Directions for this task ::
When you reach the line below that has "## L52M and G58A", start returning lines exactly, and stop after the line that has "Solution: The pair"; skip the pictures.

#### Exercise materials ####

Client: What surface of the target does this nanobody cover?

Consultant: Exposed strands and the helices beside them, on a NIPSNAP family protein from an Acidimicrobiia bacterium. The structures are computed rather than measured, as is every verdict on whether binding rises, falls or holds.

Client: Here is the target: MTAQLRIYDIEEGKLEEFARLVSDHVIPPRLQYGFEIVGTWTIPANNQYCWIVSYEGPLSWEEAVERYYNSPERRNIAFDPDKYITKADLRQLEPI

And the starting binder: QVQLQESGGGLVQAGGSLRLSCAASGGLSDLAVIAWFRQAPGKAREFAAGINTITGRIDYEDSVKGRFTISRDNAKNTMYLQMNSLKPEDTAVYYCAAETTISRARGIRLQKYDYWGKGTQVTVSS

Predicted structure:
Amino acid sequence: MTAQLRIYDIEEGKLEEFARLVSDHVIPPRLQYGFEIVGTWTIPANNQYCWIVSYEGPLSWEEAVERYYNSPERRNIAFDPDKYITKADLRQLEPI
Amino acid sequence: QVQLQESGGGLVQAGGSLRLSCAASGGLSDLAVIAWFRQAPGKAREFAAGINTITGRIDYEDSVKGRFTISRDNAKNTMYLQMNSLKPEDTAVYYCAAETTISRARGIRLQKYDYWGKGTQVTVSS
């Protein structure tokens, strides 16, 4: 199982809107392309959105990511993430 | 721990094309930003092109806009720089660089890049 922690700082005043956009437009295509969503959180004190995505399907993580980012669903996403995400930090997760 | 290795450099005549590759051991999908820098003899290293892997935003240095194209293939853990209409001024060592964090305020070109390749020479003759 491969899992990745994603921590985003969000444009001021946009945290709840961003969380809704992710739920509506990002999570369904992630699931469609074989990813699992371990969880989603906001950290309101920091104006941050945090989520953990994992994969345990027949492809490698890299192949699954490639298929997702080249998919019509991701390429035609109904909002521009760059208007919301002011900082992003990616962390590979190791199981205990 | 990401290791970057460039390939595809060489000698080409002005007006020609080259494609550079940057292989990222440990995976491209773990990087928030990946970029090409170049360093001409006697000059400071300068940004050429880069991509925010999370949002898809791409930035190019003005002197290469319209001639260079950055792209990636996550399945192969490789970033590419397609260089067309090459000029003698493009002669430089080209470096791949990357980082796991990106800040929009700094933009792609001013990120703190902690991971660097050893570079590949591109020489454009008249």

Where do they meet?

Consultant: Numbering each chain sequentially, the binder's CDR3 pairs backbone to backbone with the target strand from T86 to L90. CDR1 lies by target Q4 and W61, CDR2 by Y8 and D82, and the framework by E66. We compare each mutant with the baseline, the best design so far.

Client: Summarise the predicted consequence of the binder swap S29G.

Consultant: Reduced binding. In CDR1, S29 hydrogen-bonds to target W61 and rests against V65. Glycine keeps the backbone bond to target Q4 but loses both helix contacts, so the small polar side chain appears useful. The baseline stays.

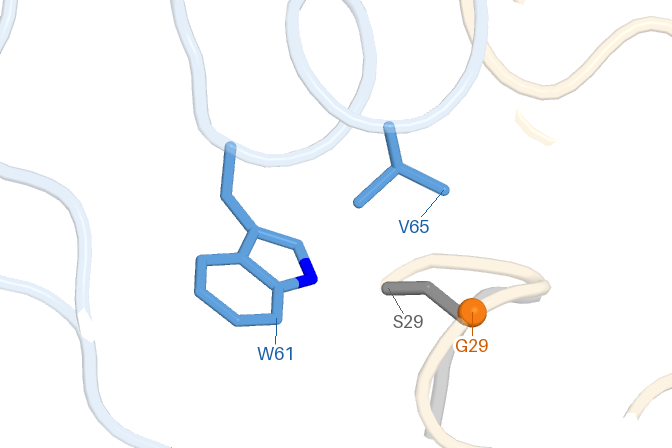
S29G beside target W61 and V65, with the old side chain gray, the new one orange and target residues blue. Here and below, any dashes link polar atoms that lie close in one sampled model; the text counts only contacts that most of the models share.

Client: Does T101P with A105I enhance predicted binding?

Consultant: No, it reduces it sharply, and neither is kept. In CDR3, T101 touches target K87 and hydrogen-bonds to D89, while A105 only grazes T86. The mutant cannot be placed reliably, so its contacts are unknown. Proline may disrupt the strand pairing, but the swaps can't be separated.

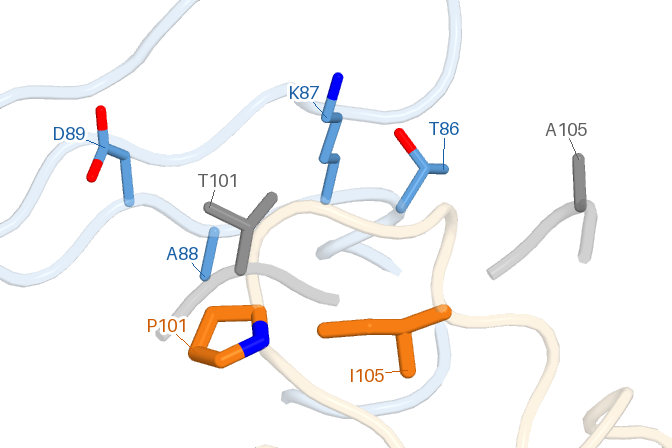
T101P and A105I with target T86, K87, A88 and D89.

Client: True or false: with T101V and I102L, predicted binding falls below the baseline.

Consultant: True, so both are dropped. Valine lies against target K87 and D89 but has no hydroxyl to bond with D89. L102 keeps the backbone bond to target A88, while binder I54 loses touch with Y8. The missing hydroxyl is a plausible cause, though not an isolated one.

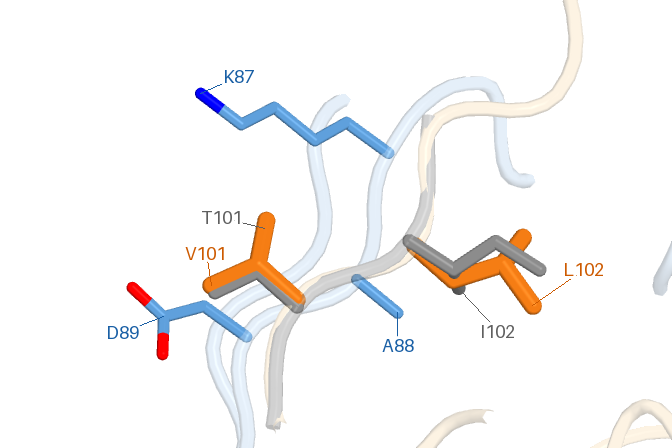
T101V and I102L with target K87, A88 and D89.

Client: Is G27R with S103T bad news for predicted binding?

####
#### Exercise materials ####

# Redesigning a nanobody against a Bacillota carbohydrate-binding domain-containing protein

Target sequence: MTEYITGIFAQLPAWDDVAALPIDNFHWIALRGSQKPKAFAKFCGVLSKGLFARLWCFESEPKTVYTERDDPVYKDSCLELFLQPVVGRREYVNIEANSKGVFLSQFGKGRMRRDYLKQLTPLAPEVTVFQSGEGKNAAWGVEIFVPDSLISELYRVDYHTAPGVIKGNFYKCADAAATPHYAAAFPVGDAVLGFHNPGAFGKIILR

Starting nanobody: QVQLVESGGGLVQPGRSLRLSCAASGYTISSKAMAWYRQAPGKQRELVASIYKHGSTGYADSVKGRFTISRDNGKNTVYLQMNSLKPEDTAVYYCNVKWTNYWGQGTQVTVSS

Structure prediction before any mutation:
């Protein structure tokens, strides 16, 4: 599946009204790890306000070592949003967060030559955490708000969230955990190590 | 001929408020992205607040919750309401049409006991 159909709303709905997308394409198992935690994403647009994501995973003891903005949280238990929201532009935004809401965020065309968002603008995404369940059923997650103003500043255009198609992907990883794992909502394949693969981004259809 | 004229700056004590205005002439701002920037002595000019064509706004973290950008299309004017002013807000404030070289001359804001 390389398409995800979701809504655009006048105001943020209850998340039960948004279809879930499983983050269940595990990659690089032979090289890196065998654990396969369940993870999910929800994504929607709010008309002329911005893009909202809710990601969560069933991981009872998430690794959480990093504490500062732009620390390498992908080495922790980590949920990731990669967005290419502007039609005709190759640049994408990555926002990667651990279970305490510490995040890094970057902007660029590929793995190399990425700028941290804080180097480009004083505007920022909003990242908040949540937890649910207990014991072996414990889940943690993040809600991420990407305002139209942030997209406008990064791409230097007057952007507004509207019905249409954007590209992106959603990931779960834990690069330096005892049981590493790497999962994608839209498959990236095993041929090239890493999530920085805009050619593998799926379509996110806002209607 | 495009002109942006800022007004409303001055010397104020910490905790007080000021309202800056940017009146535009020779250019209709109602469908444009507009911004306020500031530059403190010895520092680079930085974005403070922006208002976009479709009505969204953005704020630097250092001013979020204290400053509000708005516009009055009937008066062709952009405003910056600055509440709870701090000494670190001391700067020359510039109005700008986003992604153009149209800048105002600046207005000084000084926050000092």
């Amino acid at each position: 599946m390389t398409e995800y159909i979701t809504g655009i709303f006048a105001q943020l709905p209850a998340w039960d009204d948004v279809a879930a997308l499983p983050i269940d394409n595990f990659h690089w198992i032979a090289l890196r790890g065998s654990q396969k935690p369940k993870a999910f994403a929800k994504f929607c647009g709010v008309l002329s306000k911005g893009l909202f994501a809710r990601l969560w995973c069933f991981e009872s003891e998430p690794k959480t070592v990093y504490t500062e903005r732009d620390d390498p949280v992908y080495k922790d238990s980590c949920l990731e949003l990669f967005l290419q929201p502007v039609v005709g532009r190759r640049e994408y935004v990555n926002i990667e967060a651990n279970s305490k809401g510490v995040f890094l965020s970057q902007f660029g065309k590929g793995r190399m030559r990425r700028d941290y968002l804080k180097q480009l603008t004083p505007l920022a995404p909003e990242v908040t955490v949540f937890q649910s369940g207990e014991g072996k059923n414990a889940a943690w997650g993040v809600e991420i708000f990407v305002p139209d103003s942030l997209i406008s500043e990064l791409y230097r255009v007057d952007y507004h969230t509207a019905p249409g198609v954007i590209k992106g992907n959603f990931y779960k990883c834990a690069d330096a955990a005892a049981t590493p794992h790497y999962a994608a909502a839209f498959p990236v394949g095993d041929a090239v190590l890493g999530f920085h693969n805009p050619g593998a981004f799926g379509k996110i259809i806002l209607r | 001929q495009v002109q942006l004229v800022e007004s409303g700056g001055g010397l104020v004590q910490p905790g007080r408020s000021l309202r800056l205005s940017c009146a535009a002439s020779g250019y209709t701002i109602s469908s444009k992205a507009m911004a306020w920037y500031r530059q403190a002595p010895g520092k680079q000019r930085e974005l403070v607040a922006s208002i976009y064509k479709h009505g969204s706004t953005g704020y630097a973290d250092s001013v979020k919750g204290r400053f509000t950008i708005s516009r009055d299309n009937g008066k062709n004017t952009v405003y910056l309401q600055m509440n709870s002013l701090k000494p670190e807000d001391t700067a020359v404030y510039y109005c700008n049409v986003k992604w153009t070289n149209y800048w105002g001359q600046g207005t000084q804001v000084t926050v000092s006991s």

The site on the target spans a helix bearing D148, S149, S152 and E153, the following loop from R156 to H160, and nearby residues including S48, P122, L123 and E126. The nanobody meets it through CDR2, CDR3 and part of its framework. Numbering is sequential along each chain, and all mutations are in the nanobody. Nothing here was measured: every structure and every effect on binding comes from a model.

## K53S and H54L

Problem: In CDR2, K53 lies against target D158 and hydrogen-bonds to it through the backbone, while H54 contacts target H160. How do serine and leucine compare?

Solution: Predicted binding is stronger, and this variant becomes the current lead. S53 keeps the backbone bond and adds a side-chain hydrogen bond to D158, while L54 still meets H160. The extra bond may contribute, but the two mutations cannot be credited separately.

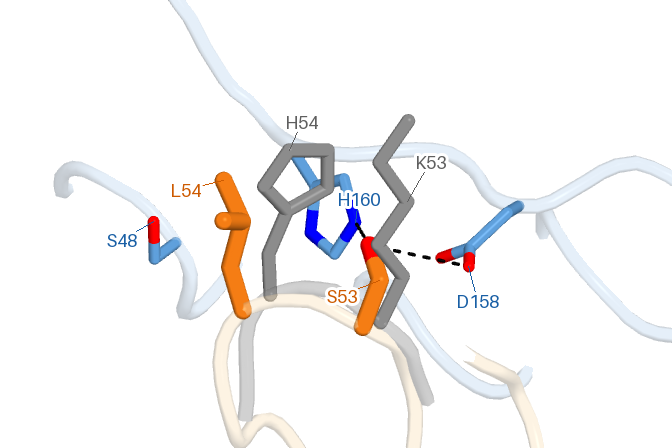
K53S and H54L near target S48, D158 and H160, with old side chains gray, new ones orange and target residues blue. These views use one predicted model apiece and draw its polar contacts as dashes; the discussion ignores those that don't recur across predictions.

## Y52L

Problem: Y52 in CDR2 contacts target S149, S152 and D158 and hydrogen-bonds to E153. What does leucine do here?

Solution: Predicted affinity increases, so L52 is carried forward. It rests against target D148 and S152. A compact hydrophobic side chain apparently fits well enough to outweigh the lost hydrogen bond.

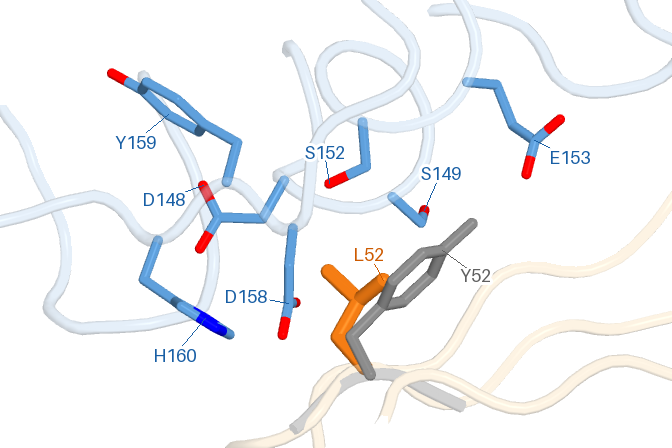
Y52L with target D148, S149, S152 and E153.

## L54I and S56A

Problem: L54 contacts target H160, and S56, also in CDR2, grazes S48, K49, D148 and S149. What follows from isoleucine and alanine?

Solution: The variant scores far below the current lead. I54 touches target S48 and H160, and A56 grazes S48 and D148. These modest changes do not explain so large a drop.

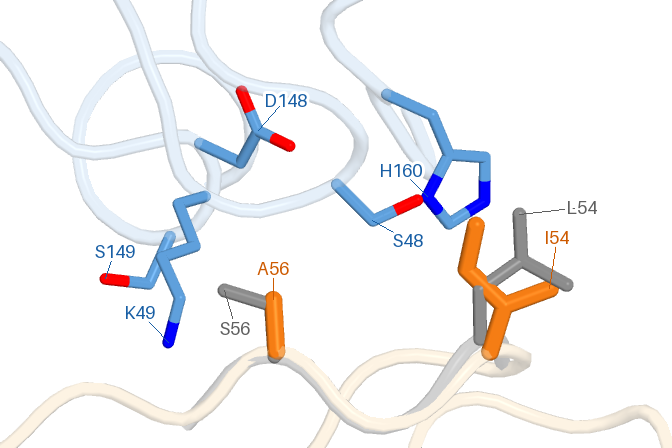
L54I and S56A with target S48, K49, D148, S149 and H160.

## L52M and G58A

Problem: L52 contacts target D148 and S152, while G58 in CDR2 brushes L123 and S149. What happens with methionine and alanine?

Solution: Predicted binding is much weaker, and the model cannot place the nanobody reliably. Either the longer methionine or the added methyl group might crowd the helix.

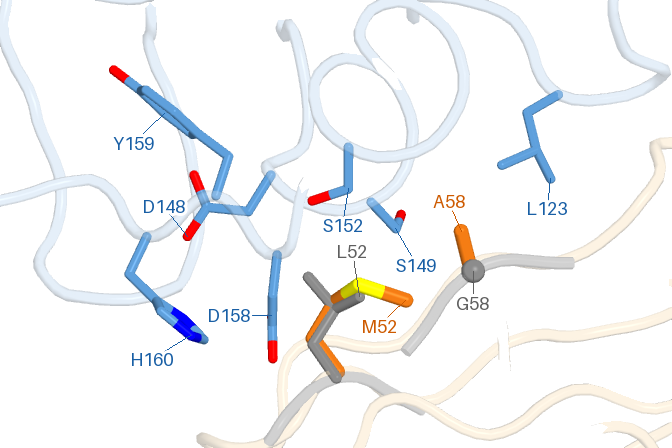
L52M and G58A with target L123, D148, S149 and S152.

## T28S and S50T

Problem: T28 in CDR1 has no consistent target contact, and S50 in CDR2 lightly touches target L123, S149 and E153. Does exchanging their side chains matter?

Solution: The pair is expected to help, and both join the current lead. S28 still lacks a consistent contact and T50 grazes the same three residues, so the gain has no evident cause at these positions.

####

Solution ::
## L52M and G58A

Problem: L52 contacts target D148 and S152, while G58 in CDR2 brushes L123 and S149. What happens with methionine and alanine?

Solution: Predicted binding is much weaker, and the model cannot place the nanobody reliably. Either the longer methionine or the added methyl group might crowd the helix.

L52M and G58A with target L123, D148, S149 and S152.

## T28S and S50T

Problem: T28 in CDR1 has no consistent target contact, and S50 in CDR2 lightly touches target L123, S149 and E153. Does exchanging their side chains matter?

Solution: The pair is expected to help, and both join the current lead. S28 still lacks a consistent contact and T50 grazes the same three residues, so the gain has no evident cause at these positions.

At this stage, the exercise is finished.